Quite different, I’m sure, than Mr. B’s. But, last year, to the week, I experienced another passing which demonstrated the very issues that you and Mr. B. raise in this post. That extended “sense of presence” that you describe was given the freedom to be because the wife/woman in charge left “the body” in the room, in the house and untouched by strangers for several hours more than the rest of the family might have anticipated. I admit that I was a bit uncomfortable with this, at first, but as the hours passed, I began to understand what was really happening. And it was magical.
Thanks, Dia, for another magical commentary about death and dying.
So you experienced it too?! It IS amazing, isn’t it? I’m not sure who just died for you, but I’m sorry for the loss.
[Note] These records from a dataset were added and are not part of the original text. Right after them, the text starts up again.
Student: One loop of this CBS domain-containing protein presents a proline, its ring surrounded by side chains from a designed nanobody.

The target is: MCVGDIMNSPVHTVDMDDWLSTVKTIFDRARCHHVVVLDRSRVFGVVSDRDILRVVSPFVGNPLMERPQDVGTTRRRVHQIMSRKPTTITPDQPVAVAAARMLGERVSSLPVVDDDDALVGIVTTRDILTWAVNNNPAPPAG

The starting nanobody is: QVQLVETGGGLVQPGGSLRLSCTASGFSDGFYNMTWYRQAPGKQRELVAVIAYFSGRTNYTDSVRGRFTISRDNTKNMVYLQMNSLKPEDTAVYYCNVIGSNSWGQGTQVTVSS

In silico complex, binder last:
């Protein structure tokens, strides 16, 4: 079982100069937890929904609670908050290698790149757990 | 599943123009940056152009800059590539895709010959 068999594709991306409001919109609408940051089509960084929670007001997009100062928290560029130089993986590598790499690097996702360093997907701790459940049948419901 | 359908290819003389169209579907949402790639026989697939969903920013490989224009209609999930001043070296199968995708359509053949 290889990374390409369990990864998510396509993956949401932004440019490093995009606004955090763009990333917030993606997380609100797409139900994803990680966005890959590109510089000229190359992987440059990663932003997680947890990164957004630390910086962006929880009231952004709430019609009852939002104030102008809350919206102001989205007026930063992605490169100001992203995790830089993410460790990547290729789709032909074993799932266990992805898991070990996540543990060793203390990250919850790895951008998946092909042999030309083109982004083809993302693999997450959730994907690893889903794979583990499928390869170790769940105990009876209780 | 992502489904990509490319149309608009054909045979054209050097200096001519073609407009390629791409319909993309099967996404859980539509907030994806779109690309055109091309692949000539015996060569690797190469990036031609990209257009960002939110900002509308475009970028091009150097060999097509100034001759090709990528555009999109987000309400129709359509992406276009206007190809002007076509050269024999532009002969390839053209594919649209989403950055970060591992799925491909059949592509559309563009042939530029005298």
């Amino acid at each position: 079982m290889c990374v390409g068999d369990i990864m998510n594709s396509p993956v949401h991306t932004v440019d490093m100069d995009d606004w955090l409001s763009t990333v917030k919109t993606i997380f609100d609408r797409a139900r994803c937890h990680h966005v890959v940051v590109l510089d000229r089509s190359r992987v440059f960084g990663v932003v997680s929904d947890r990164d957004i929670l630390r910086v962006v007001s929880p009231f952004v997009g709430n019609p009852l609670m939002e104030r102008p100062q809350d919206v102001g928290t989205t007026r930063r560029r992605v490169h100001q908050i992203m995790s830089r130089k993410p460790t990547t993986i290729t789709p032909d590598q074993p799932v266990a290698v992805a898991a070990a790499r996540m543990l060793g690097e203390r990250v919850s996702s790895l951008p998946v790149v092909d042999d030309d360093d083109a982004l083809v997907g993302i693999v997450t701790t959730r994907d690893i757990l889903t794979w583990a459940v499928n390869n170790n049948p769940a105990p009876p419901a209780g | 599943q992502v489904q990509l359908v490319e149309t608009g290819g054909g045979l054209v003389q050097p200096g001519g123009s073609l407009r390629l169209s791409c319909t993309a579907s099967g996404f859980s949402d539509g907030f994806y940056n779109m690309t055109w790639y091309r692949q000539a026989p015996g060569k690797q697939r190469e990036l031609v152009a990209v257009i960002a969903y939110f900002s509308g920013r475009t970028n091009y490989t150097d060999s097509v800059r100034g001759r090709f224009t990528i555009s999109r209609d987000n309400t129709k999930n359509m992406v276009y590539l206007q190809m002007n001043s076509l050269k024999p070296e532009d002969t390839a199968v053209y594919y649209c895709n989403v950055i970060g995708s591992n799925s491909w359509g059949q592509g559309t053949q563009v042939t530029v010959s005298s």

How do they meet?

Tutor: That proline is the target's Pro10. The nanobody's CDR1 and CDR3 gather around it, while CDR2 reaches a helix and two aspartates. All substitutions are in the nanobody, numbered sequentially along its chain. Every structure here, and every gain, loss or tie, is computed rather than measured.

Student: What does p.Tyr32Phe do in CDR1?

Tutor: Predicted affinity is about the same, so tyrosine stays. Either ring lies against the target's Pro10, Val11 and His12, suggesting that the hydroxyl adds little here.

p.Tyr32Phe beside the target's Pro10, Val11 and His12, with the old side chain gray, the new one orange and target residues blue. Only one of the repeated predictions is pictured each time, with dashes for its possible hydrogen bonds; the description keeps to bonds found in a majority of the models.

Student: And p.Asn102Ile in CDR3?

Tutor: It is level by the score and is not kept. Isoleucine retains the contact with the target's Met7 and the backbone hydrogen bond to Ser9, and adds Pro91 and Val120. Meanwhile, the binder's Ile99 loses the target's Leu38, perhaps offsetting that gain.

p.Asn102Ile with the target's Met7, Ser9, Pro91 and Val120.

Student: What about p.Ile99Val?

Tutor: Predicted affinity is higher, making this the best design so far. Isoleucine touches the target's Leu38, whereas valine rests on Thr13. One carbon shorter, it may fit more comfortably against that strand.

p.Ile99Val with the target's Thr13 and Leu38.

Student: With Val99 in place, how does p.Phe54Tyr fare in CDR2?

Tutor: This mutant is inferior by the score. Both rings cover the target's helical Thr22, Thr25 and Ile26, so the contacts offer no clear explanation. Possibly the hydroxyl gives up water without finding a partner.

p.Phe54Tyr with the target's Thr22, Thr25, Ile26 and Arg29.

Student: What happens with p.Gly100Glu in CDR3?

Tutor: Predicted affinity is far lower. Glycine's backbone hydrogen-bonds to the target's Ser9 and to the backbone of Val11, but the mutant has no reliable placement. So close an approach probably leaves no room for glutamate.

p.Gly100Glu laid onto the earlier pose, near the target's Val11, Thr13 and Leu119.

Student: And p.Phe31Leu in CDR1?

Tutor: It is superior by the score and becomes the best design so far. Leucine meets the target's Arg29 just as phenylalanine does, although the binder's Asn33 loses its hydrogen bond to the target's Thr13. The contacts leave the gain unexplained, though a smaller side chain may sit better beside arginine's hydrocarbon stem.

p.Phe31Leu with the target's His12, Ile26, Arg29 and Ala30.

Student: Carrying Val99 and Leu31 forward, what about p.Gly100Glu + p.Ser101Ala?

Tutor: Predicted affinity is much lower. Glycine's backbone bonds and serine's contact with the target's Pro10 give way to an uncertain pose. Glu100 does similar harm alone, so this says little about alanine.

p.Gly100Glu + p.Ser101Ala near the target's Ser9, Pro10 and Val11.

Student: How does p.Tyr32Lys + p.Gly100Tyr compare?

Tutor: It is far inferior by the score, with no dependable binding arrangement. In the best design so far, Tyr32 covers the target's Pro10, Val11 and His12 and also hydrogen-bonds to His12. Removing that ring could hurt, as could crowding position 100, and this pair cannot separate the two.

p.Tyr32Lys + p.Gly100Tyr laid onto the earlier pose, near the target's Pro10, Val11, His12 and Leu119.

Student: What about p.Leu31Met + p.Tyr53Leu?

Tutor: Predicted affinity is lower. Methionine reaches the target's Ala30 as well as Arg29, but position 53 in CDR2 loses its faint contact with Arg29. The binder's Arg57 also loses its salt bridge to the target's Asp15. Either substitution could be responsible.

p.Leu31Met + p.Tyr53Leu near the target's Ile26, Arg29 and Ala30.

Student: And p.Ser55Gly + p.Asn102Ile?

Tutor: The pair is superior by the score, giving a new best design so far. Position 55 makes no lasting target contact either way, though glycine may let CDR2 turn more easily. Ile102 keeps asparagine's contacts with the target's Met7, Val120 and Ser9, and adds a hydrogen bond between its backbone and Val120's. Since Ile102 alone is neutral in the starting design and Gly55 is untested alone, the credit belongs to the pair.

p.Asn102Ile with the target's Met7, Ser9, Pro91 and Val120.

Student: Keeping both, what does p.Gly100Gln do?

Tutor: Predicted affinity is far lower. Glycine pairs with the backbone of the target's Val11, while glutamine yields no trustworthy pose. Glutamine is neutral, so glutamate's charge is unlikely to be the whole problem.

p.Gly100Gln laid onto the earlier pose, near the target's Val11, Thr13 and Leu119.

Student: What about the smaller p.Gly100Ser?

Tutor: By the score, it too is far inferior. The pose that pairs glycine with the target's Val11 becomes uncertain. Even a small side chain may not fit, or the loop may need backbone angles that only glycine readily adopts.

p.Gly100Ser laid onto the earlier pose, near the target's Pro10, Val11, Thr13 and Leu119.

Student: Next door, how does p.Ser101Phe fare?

Your mother sounds like she was such a unique character. Hard to be the daughter-of perhaps, but amazing as a strong, uncompromising woman living in a patriarchal culture and age. How’s that book coming along?
The fiance of a very good friend died on July 8th, last year. We arrived at his home on July 7th. Just in time to…well, it felt like press him homeward. It felt much like birthing in reverse, assuring him that we were all there, that everything was okay, that Yes, we’d miss him, but he could go now…. How about yours???? 😉
I felt honored to be part of that whole process.
The book…tabled once again. Life has gotten in the way…other projects, distractions. Some day, I will come back to that, but not right now.